True, in the Israeli narrative, it is the Palestinians who “turned the tables” on us at Camp David, but this is long after Israel, during Netanyahu’s first term in office, began retracting from the Oslo process. Since then we have resisted all constructive initiatives: the Geneva Initiative, the Arab Initiative, etc. Like Onegin, we placed the envelopes back on the very tables on which they were sealed, bowed elegantly, and headed away on our troika.

Do we regret it now? Some of us do. The government doesn’t. It’s engaged ever more passionately in the insanity of settlement construction and approval. Its ministers are plotting elaborate schemes for the annexation of Area C and the implementation of proper, legislated apartheid for most West Bank Palestinians. The government, like most Israeli dignitaries that attended the Onegin premiere on Monday, left this story during intermission, unwilling to watch the somber last act.

Among those dignitaries was President Shimon Peres, who addressed the audience before the curtain first rose. Peres spoke of the special relations between Israel and Russia, he praised Russian culture, and expressed his delight with poet Avraham Schlonsky’s translation of the Pushkin novel. I leaned over to Ruthie, my girlfirend, whispering that our president is well known for reading only the backs of books and making bad mistakes about details.

Just then Peres said: “Pushkin himself died in a duel, precisely like his hero, Eugene Onegin.” Oops. Onegin does not die in a duel. He kills. The entire tragedy stems from the fact that life goes on, and that the errors we made remain to haunt us. Peres, who, as a mastermind behind the Oslo Accords, played Tania’s messenger in the first act, refuses to acknowledge that the country over which he now presides has wasted its youth, and is likely headed for a bleak old age.

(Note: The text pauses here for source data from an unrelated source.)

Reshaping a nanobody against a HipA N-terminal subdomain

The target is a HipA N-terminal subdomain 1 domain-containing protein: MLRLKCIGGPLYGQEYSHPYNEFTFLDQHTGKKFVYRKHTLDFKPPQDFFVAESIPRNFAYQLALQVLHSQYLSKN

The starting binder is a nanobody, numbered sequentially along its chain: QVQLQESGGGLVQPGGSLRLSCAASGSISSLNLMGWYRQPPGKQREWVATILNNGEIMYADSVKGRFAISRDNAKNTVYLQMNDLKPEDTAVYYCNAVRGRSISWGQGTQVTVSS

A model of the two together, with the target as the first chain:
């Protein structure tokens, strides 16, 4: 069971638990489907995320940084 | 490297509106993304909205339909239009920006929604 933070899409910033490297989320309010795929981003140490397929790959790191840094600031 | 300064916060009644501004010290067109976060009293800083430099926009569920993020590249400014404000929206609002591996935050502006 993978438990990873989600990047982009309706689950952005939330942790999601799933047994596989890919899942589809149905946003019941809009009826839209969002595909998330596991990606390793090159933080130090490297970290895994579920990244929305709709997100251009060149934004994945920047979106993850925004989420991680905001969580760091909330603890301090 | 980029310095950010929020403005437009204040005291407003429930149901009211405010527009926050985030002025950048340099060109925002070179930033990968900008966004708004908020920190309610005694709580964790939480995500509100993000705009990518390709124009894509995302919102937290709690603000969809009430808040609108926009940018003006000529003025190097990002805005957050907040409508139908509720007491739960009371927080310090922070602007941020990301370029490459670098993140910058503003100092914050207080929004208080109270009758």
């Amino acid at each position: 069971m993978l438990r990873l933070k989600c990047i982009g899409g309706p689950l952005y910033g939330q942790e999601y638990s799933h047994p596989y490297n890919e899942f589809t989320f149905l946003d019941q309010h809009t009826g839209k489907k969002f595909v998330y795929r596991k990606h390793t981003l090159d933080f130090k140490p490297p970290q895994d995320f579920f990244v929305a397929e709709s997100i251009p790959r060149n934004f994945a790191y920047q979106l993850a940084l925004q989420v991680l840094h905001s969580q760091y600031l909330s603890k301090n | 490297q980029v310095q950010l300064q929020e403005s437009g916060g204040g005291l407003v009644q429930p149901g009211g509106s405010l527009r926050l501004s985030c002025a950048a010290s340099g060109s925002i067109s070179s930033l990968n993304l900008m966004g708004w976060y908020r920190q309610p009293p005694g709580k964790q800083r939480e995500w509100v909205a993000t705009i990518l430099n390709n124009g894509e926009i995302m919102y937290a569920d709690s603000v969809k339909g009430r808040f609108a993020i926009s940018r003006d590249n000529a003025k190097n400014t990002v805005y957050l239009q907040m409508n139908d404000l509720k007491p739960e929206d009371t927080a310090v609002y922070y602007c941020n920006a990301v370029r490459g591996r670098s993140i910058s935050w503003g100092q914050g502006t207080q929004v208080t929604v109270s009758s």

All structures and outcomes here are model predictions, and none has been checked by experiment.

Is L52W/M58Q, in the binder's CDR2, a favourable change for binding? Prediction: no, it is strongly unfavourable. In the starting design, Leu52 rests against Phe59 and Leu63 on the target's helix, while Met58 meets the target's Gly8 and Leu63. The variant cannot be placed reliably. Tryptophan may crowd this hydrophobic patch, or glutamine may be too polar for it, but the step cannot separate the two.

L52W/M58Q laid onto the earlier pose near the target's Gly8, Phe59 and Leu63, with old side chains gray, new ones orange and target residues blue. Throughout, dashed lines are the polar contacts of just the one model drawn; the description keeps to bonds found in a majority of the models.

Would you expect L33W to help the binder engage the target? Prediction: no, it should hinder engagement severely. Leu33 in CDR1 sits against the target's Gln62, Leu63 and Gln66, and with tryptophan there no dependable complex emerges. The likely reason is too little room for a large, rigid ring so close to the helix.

It does not end like an opera, not so far, at least. No diva is sprawled on the stage, a dagger in her heart and a ballistic missile with a nuclear warhead emerging from her throat. Currently Israel is still a country which both great Russian opera houses grace with their performances. I urge them to stop. Part of the reason that we keep rejecting Tania is that we lack nothing, not even great sopranos like Ekaterina Shcherbachenko.

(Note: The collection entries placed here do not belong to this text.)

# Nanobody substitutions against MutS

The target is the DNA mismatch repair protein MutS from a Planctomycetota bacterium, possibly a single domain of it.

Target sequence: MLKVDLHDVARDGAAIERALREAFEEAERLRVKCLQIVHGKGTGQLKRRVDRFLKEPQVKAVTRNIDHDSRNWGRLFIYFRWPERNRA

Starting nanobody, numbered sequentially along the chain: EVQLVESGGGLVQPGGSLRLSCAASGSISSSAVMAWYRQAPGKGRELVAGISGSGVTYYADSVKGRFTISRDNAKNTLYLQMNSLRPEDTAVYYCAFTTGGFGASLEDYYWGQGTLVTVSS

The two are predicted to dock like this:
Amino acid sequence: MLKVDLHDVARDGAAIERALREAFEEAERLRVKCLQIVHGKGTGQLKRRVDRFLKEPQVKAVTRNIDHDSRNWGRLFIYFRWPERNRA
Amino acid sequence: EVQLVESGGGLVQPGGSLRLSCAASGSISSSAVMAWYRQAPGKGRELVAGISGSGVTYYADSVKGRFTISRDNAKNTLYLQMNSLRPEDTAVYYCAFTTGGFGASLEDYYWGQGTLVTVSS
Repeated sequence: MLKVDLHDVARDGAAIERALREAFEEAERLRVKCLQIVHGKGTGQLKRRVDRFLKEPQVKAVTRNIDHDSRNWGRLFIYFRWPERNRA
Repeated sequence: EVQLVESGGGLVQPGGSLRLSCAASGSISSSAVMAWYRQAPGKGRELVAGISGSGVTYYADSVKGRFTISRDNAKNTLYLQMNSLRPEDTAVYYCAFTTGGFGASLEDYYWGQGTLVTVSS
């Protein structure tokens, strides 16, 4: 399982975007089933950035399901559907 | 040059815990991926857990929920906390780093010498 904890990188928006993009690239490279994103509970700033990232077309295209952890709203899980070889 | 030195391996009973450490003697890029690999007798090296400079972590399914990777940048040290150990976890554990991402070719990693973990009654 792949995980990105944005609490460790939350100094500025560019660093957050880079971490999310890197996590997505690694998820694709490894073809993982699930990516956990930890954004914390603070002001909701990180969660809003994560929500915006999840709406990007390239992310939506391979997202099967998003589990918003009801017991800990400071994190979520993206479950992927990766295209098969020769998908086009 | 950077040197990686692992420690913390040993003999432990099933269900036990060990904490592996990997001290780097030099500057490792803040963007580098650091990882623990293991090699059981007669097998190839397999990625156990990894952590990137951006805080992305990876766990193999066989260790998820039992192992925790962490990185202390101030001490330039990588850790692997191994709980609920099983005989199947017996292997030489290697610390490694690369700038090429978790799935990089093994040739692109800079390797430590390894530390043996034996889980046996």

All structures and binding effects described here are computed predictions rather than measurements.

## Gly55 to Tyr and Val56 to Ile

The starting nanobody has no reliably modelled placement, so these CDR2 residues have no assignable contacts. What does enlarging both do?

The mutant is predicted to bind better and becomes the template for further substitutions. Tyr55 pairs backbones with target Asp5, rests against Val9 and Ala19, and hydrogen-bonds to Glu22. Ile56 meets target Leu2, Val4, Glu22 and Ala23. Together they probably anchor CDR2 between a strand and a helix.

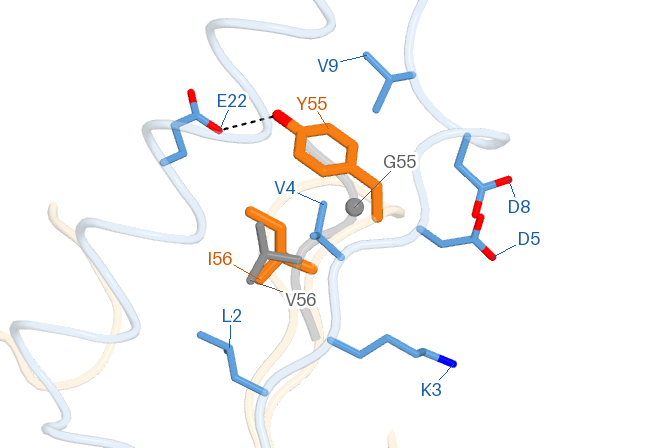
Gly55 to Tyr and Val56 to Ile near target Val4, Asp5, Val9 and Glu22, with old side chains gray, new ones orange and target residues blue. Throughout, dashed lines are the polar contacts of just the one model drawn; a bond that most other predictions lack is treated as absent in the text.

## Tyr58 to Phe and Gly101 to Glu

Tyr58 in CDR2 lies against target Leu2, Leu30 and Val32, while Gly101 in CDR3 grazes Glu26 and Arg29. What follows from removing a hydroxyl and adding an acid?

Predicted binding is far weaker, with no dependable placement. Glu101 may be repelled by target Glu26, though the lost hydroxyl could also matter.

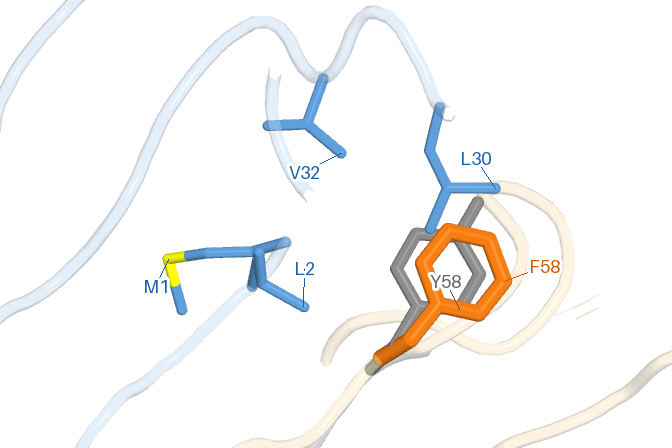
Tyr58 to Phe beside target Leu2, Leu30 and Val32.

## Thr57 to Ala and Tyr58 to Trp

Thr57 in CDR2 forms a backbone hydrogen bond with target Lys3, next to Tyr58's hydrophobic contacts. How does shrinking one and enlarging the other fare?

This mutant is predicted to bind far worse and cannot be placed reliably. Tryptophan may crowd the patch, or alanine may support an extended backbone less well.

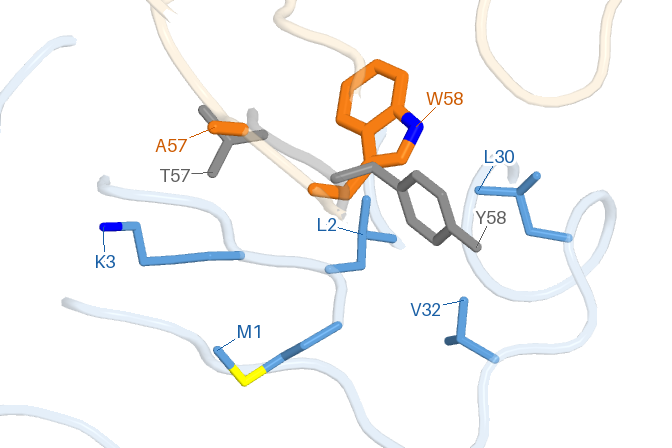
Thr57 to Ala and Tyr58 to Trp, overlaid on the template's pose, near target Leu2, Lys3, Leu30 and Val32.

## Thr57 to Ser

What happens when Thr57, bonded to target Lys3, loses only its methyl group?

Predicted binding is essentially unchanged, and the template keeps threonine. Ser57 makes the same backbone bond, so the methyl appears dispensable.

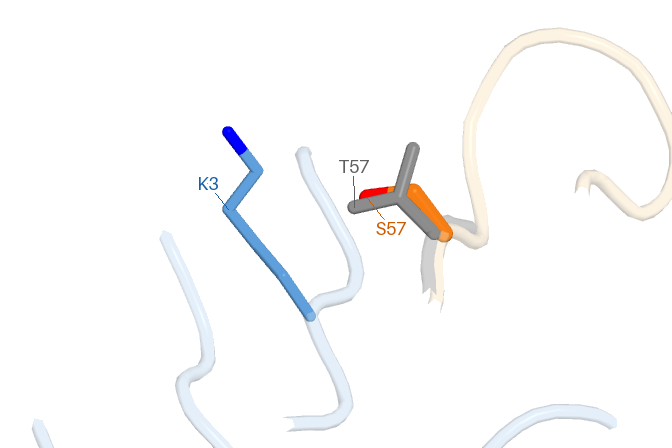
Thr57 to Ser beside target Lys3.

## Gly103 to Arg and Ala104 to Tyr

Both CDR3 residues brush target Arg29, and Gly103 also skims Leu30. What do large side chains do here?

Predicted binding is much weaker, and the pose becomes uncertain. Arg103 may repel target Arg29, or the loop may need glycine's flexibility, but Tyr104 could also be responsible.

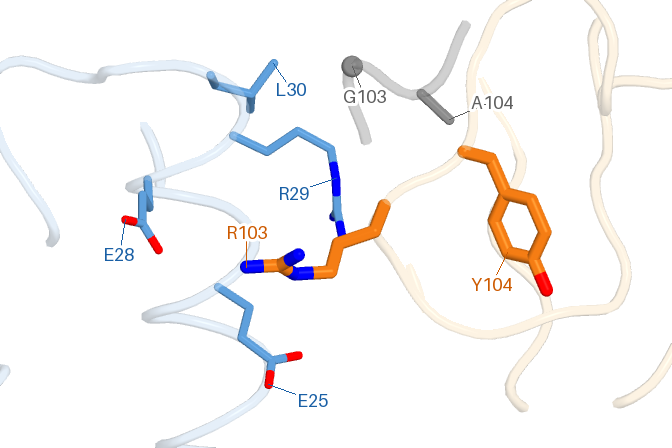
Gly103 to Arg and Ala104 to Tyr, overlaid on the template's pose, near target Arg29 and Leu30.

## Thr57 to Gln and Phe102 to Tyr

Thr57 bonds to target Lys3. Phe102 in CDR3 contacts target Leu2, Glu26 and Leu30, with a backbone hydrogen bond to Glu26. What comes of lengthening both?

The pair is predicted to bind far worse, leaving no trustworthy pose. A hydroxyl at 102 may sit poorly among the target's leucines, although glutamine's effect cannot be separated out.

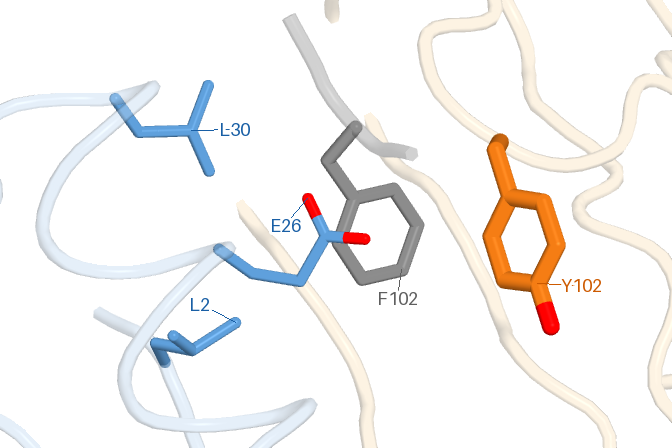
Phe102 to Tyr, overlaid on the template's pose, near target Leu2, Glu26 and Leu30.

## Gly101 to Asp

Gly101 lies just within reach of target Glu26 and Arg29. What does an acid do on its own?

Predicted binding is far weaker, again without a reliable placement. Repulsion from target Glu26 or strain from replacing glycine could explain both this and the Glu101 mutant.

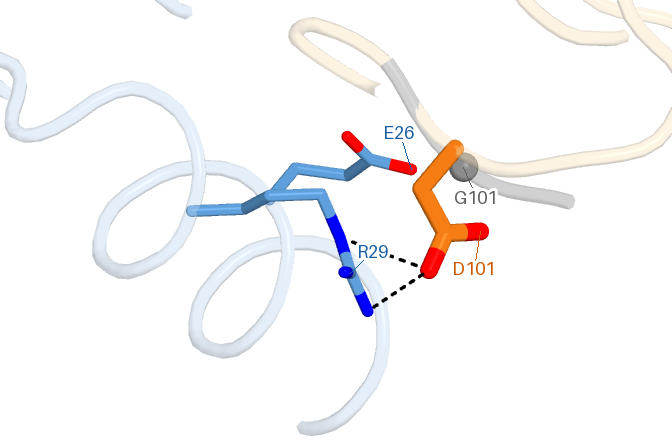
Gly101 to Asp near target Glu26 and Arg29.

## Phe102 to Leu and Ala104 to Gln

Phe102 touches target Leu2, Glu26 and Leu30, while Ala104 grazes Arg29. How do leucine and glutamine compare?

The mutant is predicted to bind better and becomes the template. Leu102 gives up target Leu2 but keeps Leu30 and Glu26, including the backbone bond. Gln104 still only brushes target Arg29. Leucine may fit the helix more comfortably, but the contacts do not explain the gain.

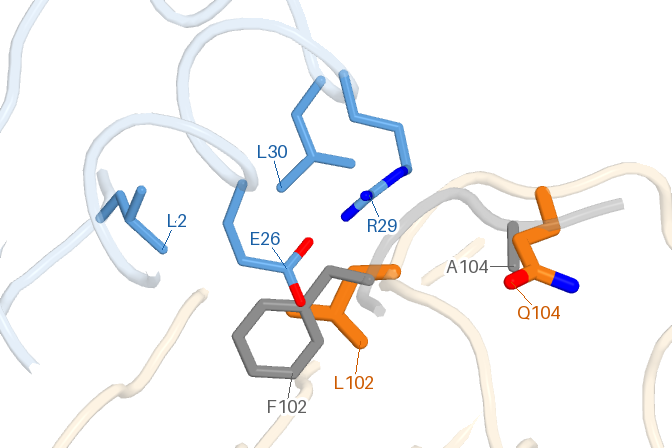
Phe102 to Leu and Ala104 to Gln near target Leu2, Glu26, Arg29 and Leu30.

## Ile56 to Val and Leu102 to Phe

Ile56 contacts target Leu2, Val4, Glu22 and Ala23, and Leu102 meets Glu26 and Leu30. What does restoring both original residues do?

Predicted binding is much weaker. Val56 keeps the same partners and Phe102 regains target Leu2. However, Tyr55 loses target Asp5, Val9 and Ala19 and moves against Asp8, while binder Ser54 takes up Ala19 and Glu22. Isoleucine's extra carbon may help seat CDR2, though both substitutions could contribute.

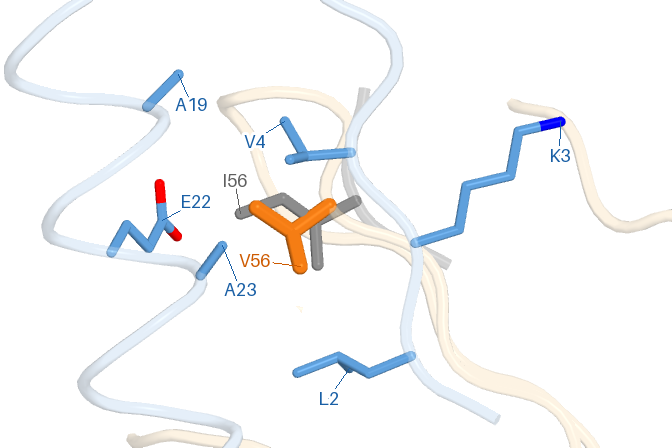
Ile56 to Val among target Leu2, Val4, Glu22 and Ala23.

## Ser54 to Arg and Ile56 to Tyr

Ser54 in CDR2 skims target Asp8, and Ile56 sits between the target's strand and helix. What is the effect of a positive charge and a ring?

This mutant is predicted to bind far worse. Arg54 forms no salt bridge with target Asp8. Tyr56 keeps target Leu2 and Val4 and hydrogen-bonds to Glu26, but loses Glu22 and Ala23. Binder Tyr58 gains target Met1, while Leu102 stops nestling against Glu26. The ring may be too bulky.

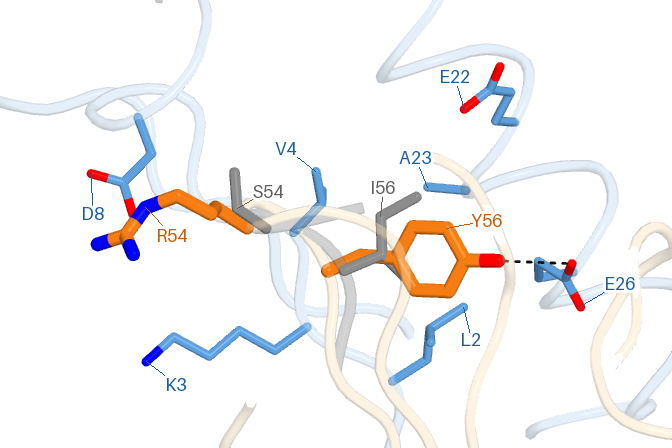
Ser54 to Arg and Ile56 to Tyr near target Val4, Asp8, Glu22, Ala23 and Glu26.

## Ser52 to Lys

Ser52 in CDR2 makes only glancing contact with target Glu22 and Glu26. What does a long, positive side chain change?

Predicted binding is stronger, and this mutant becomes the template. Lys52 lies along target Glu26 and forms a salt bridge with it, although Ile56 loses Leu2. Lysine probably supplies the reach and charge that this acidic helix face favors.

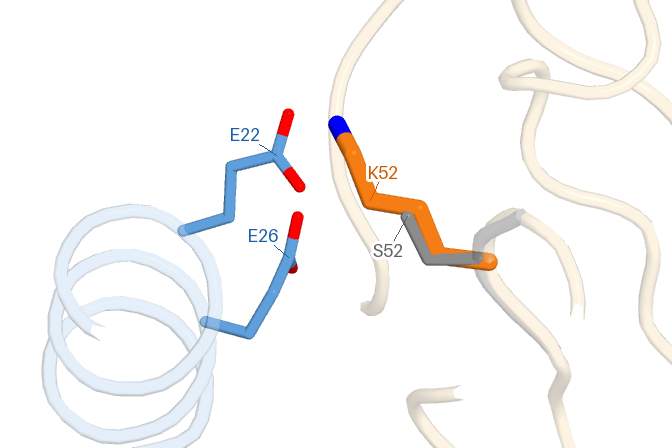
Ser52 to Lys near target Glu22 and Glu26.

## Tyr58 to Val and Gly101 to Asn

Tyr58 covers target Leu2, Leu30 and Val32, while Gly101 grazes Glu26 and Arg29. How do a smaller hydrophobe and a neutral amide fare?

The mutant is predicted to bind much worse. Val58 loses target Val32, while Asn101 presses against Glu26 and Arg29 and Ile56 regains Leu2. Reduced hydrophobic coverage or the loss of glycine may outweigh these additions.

Just as the Bolshoi brought true joy to Tel Aviv’s opera buffs, Israel’s Minister of Internal Security forced the cancellation of the Palestinian children’s theater festival, set to take place in East Jerusalem. Is it any wonder why I stepped out of this production with much darker thoughts than I did six years ago in Eilat? Life still “sucks,” but “dealing with it” becomes more and more difficult. We need to try harder and work on a happier ending.